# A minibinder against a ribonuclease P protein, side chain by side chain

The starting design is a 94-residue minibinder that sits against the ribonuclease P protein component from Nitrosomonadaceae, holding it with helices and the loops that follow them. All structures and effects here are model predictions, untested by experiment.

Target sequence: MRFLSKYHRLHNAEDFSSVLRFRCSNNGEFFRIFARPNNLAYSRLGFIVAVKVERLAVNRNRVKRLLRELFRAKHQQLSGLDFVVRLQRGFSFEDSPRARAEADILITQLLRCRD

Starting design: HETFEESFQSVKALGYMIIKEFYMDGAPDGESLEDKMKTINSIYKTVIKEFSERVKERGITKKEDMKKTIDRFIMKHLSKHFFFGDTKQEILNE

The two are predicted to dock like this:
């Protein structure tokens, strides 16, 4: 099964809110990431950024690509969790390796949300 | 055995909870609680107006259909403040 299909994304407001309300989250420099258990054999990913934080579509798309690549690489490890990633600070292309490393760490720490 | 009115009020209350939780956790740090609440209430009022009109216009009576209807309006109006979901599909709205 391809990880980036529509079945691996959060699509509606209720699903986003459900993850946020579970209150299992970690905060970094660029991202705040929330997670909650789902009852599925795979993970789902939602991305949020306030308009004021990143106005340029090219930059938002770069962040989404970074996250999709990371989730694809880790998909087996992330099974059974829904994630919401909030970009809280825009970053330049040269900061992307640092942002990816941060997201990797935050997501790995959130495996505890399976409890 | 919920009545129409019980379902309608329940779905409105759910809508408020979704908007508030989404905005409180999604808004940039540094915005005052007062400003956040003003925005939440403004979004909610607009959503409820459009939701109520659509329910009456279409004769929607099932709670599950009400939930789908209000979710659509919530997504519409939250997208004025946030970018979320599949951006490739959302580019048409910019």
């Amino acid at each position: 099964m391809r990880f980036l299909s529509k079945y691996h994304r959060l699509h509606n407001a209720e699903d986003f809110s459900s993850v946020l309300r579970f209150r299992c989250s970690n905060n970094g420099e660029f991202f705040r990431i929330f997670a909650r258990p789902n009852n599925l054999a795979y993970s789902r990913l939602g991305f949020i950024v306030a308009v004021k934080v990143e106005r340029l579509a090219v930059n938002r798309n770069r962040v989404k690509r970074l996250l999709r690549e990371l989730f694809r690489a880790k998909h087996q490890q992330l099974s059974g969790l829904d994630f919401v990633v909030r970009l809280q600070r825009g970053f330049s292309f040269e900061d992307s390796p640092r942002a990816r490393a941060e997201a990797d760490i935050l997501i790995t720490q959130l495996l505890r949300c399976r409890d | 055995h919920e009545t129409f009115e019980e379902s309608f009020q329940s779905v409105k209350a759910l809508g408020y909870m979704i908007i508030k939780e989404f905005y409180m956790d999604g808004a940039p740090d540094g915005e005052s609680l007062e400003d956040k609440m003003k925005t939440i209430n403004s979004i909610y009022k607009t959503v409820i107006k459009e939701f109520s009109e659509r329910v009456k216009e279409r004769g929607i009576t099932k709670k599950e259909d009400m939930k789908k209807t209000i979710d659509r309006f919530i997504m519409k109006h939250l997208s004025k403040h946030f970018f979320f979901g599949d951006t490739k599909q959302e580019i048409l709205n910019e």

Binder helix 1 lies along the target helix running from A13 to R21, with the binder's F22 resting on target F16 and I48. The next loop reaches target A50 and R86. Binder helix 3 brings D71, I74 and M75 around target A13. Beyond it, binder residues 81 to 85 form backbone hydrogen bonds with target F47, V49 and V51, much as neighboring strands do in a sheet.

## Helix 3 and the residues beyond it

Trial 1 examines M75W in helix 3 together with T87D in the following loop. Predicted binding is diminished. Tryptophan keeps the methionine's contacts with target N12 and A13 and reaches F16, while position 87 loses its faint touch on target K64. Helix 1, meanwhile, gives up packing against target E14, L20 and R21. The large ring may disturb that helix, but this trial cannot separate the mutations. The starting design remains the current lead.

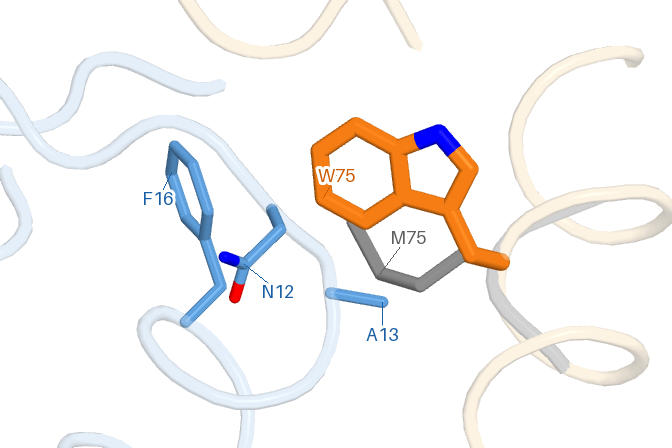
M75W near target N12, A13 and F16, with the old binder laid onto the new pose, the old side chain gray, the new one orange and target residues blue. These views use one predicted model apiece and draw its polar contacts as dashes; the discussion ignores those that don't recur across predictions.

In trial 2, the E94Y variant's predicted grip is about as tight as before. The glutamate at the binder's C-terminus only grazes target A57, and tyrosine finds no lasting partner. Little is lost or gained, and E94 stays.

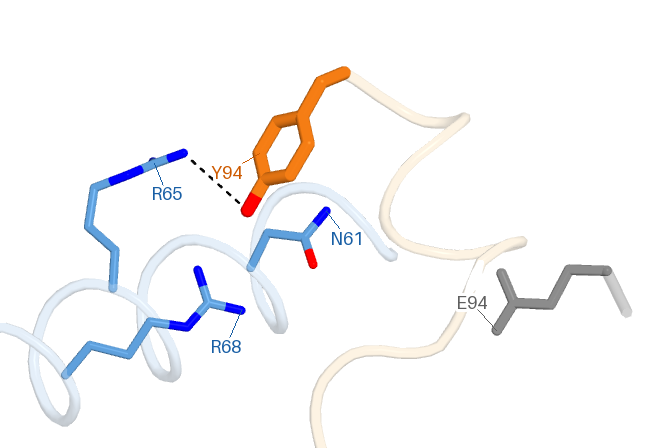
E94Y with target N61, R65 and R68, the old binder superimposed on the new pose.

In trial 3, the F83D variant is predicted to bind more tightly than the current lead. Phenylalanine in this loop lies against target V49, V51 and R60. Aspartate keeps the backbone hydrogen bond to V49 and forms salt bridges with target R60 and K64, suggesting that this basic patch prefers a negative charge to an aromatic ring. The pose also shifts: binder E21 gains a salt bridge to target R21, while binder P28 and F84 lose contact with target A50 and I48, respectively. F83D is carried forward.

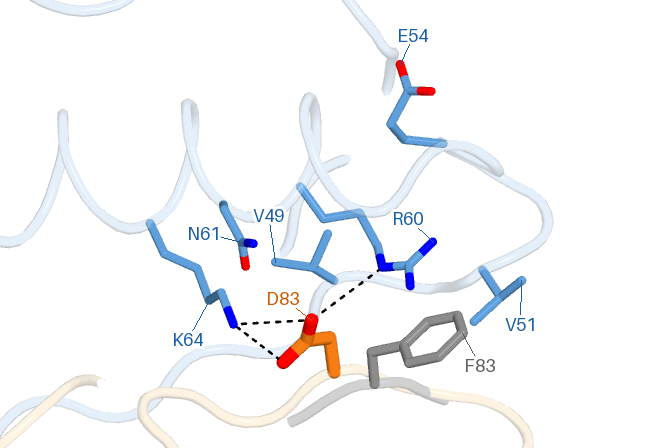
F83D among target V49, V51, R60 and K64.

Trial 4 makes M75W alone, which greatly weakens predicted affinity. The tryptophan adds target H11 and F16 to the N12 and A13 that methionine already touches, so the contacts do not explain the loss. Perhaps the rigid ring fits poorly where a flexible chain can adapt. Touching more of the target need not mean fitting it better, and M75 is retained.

# # # # #

WHAT IS REQUIRED — Retype every entry exactly as written. Leave the pictures out.

RESPONSE —
# A minibinder against a ribonuclease P protein, side chain by side chain

The starting design is a 94-residue minibinder that sits against the ribonuclease P protein component from Nitrosomonadaceae, holding it with helices and the loops that follow them. All structures and effects here are model predictions, untested by experiment.

Target sequence: MRFLSKYHRLHNAEDFSSVLRFRCSNNGEFFRIFARPNNLAYSRLGFIVAVKVERLAVNRNRVKRLLRELFRAKHQQLSGLDFVVRLQRGFSFEDSPRARAEADILITQLLRCRD

Starting design: HETFEESFQSVKALGYMIIKEFYMDGAPDGESLEDKMKTINSIYKTVIKEFSERVKERGITKKEDMKKTIDRFIMKHLSKHFFFGDTKQEILNE

The two are predicted to dock like this:
């Protein structure tokens, strides 16, 4: 099964809110990431950024690509969790390796949300 | 055995909870609680107006259909403040 299909994304407001309300989250420099258990054999990913934080579509798309690549690489490890990633600070292309490393760490720490 | 009115009020209350939780956790740090609440209430009022009109216009009576209807309006109006979901599909709205 391809990880980036529509079945691996959060699509509606209720699903986003459900993850946020579970209150299992970690905060970094660029991202705040929330997670909650789902009852599925795979993970789902939602991305949020306030308009004021990143106005340029090219930059938002770069962040989404970074996250999709990371989730694809880790998909087996992330099974059974829904994630919401909030970009809280825009970053330049040269900061992307640092942002990816941060997201990797935050997501790995959130495996505890399976409890 | 919920009545129409019980379902309608329940779905409105759910809508408020979704908007508030989404905005409180999604808004940039540094915005005052007062400003956040003003925005939440403004979004909610607009959503409820459009939701109520659509329910009456279409004769929607099932709670599950009400939930789908209000979710659509919530997504519409939250997208004025946030970018979320599949951006490739959302580019048409910019």
């Amino acid at each position: 099964m391809r990880f980036l299909s529509k079945y691996h994304r959060l699509h509606n407001a209720e699903d986003f809110s459900s993850v946020l309300r579970f209150r299992c989250s970690n905060n970094g420099e660029f991202f705040r990431i929330f997670a909650r258990p789902n009852n599925l054999a795979y993970s789902r990913l939602g991305f949020i950024v306030a308009v004021k934080v990143e106005r340029l579509a090219v930059n938002r798309n770069r962040v989404k690509r970074l996250l999709r690549e990371l989730f694809r690489a880790k998909h087996q490890q992330l099974s059974g969790l829904d994630f919401v990633v909030r970009l809280q600070r825009g970053f330049s292309f040269e900061d992307s390796p640092r942002a990816r490393a941060e997201a990797d760490i935050l997501i790995t720490q959130l495996l505890r949300c399976r409890d | 055995h919920e009545t129409f009115e019980e379902s309608f009020q329940s779905v409105k209350a759910l809508g408020y909870m979704i908007i508030k939780e989404f905005y409180m956790d999604g808004a940039p740090d540094g915005e005052s609680l007062e400003d956040k609440m003003k925005t939440i209430n403004s979004i909610y009022k607009t959503v409820i107006k459009e939701f109520s009109e659509r329910v009456k216009e279409r004769g929607i009576t099932k709670k599950e259909d009400m939930k789908k209807t209000i979710d659509r309006f919530i997504m519409k109006h939250l997208s004025k403040h946030f970018f979320f979901g599949d951006t490739k599909q959302e580019i048409l709205n910019e």

Binder helix 1 lies along the target helix running from A13 to R21, with the binder's F22 resting on target F16 and I48. The next loop reaches target A50 and R86. Binder helix 3 brings D71, I74 and M75 around target A13. Beyond it, binder residues 81 to 85 form backbone hydrogen bonds with target F47, V49 and V51, much as neighboring strands do in a sheet.

## Helix 3 and the residues beyond it

Trial 1 examines M75W in helix 3 together with T87D in the following loop. Predicted binding is diminished. Tryptophan keeps the methionine's contacts with target N12 and A13 and reaches F16, while position 87 loses its faint touch on target K64. Helix 1, meanwhile, gives up packing against target E14, L20 and R21. The large ring may disturb that helix, but this trial cannot separate the mutations. The starting design remains the current lead.

M75W near target N12, A13 and F16, with the old binder laid onto the new pose, the old side chain gray, the new one orange and target residues blue. These views use one predicted model apiece and draw its polar contacts as dashes; the discussion ignores those that don't recur across predictions.

In trial 2, the E94Y variant's predicted grip is about as tight as before. The glutamate at the binder's C-terminus only grazes target A57, and tyrosine finds no lasting partner. Little is lost or gained, and E94 stays.

E94Y with target N61, R65 and R68, the old binder superimposed on the new pose.

In trial 3, the F83D variant is predicted to bind more tightly than the current lead. Phenylalanine in this loop lies against target V49, V51 and R60. Aspartate keeps the backbone hydrogen bond to V49 and forms salt bridges with target R60 and K64, suggesting that this basic patch prefers a negative charge to an aromatic ring. The pose also shifts: binder E21 gains a salt bridge to target R21, while binder P28 and F84 lose contact with target A50 and I48, respectively. F83D is carried forward.

F83D among target V49, V51, R60 and K64.

Trial 4 makes M75W alone, which greatly weakens predicted affinity. The tryptophan adds target H11 and F16 to the N12 and A13 that methionine already touches, so the contacts do not explain the loss. Perhaps the rigid ring fits poorly where a flexible chain can adapt. Touching more of the target need not mean fitting it better, and M75 is retained.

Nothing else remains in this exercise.